Your instructions: Which lines in the records below contain the word "Amino"? Report each of them.

━━━ Task inputs ━━━

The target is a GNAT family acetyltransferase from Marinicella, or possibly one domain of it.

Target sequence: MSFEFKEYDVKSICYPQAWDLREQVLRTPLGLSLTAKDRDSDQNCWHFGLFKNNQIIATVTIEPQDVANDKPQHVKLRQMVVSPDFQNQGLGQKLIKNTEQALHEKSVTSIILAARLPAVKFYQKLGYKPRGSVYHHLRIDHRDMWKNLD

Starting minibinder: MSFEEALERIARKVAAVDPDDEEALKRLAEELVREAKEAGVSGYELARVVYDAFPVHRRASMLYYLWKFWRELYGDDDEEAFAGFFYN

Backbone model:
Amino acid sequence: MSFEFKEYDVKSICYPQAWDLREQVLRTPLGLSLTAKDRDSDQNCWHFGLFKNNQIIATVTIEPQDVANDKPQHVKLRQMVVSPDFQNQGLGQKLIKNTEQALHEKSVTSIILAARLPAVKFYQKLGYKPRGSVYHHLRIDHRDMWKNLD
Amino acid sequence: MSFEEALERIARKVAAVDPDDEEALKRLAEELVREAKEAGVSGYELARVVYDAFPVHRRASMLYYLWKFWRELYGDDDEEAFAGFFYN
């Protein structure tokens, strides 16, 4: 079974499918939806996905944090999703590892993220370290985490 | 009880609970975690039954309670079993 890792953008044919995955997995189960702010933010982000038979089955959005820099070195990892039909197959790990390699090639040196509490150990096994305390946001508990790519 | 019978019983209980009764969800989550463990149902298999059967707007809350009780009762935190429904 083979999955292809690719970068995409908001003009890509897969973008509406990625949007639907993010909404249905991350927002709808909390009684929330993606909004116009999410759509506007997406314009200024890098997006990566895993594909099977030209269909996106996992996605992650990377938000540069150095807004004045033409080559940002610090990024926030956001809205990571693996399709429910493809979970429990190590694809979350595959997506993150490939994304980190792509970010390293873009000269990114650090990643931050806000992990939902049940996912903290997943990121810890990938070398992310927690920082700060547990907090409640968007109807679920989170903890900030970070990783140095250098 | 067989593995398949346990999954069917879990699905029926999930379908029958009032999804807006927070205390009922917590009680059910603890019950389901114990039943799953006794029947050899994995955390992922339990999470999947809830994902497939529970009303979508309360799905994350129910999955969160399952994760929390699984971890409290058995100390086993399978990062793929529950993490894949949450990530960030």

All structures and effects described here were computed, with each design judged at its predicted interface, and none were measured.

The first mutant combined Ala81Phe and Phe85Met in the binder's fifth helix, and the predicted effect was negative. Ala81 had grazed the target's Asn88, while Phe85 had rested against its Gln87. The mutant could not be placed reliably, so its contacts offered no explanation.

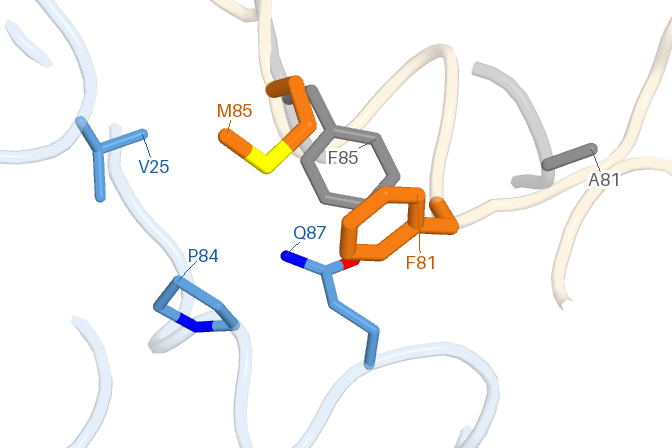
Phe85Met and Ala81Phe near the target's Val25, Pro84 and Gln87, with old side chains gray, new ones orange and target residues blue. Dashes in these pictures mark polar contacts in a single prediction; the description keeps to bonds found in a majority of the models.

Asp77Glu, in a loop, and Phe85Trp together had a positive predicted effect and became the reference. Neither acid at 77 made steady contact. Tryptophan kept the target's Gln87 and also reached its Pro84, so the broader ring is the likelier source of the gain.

━━━

Answer box:
Amino acid sequence: MSFEFKEYDVKSICYPQAWDLREQVLRTPLGLSLTAKDRDSDQNCWHFGLFKNNQIIATVTIEPQDVANDKPQHVKLRQMVVSPDFQNQGLGQKLIKNTEQALHEKSVTSIILAARLPAVKFYQKLGYKPRGSVYHHLRIDHRDMWKNLD
Amino acid sequence: MSFEEALERIARKVAAVDPDDEEALKRLAEELVREAKEAGVSGYELARVVYDAFPVHRRASMLYYLWKFWRELYGDDDEEAFAGFFYN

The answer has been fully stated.